Regent of Musi Banyuasin
- In office 29 July 2008 – 24 December 2015
- President: Susilo Bambang Yudhoyono Joko Widodo
- Preceded by: Alex Noerdin
- Succeeded by: Beni Hernedi (acting) Dodi Reza Alex Noerdin

Vice Regent of Musi Banyuasin
- In office 15 Januari 2007 – 18 June 2008
- President: Susilo Bambang Yudhoyono
- Preceded by: Mat Syuroh
- Succeeded by: Islan Hanura

Personal details
- Born: July 3, 1962 Palembang, South Sumatra, Indonesia
- Died: April 23, 2020 (aged 57) Palembang, South Sumatra, Indonesia
- Spouse: Lucianty Pahri
- Children: Iman Falucki; Anggia Fabelita; Facrel Ardafa; Divia Faradiba;

= Pahri Azhari =

Indonesian politician (1962–2020)

Pahri Azhari (3 July 1962 – 23 April 2020) was an Indonesian politician.

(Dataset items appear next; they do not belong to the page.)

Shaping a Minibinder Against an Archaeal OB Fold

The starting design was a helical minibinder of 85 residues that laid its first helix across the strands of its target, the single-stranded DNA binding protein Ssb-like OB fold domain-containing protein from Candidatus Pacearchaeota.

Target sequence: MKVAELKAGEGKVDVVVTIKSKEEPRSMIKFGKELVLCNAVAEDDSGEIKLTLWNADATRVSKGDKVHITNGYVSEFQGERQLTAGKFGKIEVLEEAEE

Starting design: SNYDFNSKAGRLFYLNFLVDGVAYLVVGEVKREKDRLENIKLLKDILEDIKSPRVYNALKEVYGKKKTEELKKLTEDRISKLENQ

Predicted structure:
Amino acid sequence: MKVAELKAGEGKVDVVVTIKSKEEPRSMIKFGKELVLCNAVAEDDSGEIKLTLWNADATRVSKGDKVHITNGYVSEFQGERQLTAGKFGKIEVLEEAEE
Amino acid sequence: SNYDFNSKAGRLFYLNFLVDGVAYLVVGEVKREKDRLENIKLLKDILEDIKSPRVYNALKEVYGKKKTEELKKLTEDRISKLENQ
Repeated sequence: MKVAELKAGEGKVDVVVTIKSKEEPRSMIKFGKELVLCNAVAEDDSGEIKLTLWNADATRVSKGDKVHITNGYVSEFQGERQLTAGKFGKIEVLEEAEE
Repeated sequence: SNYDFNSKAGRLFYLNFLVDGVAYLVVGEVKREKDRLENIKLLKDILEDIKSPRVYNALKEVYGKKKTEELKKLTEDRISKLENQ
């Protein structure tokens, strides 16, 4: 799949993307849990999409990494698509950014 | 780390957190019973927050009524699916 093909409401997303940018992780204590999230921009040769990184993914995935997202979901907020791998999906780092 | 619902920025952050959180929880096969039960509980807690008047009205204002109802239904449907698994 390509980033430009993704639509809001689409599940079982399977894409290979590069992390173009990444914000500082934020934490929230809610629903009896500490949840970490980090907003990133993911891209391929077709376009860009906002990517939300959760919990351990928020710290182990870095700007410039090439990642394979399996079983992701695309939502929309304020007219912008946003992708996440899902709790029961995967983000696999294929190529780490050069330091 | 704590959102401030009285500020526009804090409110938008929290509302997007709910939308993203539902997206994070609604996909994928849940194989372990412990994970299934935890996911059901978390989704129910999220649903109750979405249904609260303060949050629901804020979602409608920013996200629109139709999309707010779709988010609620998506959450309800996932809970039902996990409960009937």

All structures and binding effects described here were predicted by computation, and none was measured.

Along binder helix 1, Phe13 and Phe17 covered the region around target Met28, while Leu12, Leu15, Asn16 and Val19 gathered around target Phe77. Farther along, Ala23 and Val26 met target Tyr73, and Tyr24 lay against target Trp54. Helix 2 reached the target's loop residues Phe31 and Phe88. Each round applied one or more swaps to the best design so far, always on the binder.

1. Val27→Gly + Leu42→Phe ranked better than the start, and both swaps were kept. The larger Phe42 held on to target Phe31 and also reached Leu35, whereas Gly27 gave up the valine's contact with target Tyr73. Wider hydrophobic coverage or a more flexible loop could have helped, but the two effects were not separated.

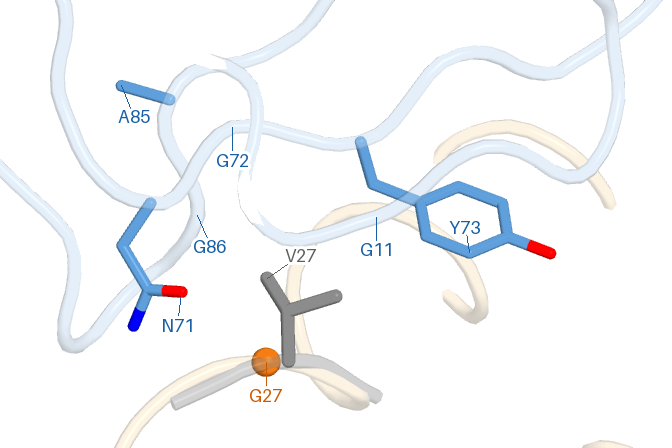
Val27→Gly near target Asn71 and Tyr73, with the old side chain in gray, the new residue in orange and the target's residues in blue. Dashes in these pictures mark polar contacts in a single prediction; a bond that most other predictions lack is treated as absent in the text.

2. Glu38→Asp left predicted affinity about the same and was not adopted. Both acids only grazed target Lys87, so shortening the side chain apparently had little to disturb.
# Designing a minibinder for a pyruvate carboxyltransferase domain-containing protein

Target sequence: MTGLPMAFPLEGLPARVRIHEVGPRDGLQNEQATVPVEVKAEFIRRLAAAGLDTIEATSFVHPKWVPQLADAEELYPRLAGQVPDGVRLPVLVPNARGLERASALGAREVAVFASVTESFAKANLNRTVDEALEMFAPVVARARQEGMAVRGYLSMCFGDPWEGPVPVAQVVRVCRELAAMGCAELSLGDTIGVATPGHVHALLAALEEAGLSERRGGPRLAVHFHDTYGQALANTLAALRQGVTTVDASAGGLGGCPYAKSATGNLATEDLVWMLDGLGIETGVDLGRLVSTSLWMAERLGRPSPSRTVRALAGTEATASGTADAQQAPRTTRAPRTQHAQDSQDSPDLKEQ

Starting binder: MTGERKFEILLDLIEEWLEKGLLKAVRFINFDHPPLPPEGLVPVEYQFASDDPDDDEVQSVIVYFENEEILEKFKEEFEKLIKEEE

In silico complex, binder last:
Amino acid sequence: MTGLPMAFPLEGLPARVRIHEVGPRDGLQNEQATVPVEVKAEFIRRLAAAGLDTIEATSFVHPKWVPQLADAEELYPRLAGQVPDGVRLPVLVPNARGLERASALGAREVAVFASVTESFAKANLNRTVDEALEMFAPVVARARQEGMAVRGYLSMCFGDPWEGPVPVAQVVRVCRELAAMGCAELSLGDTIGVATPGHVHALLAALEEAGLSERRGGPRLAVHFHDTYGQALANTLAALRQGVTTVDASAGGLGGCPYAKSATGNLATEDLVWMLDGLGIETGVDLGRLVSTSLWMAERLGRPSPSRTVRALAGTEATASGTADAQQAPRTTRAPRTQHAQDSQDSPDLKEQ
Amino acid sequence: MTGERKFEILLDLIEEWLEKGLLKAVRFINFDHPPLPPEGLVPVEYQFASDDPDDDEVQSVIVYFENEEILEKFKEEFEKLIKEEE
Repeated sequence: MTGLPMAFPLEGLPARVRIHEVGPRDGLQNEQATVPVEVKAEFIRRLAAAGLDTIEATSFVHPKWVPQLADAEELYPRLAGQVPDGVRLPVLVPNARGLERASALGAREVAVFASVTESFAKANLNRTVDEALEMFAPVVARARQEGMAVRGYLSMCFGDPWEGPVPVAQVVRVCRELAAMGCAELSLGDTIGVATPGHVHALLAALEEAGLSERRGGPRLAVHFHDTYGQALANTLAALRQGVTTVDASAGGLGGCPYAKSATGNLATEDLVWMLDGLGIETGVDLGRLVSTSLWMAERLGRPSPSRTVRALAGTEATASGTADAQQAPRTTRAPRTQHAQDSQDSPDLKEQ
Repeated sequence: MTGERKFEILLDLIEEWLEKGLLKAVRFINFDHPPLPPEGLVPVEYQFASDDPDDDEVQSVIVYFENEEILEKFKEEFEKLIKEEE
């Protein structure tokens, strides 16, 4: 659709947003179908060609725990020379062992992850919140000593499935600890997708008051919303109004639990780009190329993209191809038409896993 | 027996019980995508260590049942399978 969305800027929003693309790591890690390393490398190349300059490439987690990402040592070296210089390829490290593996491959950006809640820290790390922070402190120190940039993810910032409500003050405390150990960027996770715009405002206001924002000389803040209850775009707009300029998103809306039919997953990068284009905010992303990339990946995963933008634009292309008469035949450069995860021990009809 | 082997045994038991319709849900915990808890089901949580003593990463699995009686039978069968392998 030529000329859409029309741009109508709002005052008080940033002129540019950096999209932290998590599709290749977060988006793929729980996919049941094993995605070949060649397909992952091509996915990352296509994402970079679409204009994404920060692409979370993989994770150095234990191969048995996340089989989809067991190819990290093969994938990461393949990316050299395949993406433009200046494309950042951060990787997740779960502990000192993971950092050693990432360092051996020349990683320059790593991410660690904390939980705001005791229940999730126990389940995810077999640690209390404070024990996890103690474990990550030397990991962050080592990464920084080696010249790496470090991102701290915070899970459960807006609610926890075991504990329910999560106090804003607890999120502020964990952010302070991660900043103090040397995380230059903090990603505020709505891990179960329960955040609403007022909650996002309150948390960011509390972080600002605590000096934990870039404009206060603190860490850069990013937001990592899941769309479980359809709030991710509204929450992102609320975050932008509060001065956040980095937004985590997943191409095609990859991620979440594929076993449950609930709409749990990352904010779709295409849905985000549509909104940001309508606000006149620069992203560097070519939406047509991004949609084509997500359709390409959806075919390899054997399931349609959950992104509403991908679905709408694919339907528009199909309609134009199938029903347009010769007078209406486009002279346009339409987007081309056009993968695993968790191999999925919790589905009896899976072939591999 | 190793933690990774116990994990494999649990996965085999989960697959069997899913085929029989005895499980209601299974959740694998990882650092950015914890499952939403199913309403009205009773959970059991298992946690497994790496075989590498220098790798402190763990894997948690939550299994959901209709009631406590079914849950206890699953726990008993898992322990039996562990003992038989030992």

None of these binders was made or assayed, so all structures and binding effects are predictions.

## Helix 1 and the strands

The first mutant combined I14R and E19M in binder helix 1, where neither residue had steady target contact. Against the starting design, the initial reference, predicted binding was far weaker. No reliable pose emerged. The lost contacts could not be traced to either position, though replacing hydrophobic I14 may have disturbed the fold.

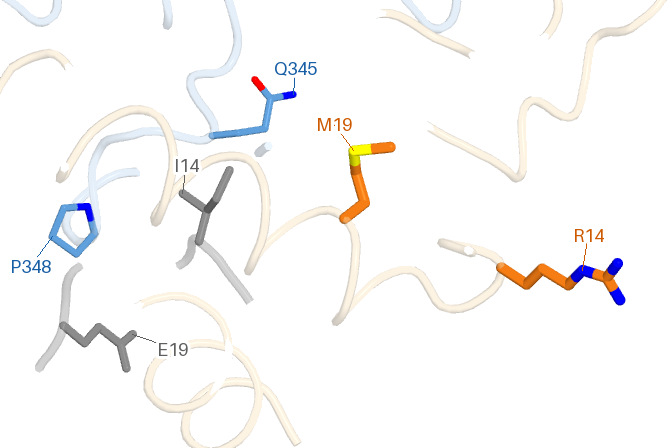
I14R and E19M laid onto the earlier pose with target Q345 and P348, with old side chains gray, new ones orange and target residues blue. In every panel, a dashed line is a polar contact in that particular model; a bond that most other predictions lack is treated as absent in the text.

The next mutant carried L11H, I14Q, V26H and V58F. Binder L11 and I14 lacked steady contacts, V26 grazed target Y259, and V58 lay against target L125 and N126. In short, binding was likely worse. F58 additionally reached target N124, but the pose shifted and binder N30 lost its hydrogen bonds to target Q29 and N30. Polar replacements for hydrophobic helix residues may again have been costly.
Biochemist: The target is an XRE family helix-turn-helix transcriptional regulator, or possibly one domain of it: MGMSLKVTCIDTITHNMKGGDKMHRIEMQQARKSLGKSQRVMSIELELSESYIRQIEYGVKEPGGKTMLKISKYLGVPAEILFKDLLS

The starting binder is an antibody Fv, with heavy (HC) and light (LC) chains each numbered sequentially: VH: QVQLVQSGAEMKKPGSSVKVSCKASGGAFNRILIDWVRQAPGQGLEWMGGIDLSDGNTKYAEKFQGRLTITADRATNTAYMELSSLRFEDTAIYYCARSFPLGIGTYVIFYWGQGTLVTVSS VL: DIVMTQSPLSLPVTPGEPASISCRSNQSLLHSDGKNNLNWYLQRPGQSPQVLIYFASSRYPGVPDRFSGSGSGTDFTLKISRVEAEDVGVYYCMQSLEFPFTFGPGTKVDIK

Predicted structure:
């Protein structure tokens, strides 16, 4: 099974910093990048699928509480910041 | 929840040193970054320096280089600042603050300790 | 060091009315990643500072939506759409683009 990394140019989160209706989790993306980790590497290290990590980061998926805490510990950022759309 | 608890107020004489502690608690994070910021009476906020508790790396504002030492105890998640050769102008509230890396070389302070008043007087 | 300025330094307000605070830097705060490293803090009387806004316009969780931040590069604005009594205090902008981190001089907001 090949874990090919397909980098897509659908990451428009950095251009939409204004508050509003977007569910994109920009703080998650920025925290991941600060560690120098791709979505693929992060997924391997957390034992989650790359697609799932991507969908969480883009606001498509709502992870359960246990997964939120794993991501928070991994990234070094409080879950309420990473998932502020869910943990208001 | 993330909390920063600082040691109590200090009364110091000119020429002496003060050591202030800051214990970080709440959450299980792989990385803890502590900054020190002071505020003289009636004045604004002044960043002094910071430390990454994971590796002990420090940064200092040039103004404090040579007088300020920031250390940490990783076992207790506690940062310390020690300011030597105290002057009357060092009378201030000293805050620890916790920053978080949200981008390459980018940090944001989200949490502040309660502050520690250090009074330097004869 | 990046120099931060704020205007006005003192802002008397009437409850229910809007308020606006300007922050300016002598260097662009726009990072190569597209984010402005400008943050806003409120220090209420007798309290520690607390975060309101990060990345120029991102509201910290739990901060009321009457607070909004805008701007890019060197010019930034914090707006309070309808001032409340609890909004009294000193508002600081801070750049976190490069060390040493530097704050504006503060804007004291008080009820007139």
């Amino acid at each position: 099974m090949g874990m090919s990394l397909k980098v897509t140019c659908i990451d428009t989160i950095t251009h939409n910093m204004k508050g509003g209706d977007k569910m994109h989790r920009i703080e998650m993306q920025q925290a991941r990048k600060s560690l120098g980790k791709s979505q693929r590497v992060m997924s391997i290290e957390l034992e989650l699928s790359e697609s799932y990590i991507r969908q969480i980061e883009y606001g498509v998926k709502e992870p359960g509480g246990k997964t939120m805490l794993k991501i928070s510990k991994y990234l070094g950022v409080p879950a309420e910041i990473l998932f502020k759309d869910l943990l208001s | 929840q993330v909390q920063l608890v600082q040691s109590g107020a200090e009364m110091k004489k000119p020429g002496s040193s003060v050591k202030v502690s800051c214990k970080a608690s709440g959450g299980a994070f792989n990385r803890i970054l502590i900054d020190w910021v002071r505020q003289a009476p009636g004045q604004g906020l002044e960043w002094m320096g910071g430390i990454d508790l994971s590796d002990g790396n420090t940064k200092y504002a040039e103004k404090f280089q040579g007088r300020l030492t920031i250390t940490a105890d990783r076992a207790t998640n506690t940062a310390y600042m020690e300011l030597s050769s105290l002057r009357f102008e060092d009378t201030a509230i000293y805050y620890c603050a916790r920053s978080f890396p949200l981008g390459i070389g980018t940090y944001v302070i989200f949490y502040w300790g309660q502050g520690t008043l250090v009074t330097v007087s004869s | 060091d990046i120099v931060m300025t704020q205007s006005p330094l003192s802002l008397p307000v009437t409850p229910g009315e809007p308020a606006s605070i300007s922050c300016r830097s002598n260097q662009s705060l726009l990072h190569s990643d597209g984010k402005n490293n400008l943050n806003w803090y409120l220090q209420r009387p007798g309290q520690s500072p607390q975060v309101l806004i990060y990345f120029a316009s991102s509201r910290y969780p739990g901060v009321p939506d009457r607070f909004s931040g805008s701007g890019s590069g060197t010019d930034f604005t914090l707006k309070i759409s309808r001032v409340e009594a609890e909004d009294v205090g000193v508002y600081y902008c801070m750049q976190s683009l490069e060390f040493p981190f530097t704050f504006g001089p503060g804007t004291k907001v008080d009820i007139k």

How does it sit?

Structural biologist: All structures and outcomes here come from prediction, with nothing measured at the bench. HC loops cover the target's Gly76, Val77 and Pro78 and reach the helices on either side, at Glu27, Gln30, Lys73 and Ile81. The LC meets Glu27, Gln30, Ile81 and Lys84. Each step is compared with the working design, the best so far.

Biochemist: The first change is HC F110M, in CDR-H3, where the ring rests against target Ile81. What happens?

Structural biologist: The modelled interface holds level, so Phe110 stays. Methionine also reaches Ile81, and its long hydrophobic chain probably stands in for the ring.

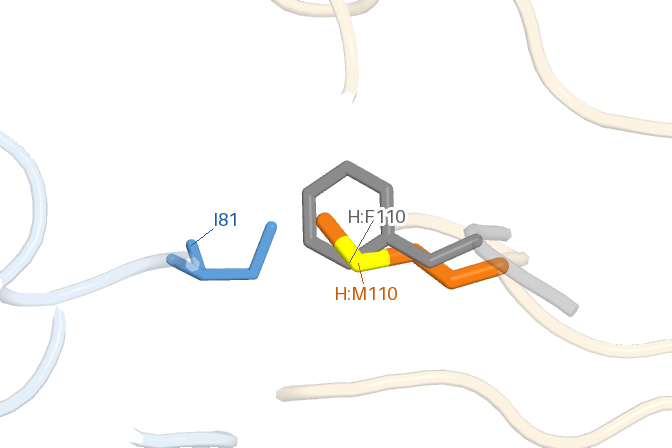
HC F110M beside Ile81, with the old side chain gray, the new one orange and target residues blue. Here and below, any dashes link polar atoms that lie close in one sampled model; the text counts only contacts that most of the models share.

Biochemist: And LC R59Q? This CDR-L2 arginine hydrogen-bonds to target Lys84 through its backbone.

He was the Regent of Musi Banyuasin for 2008-2012 and elected again for 2012–2015. Previously, he was a member of the Musi Banyuasin Regency Parliament from the National Mandate Party, and was elected as Vice Regent of Musi Banyuasin for the 2007–2012 term to accompany Alex Noerdin. Because of Alex Noerdin resigned to run as a Candidate for Governor of South Sumatra, Pahri was appointed as Regent on July 29, 2008. He died because of traffic collision on 23 April 2020.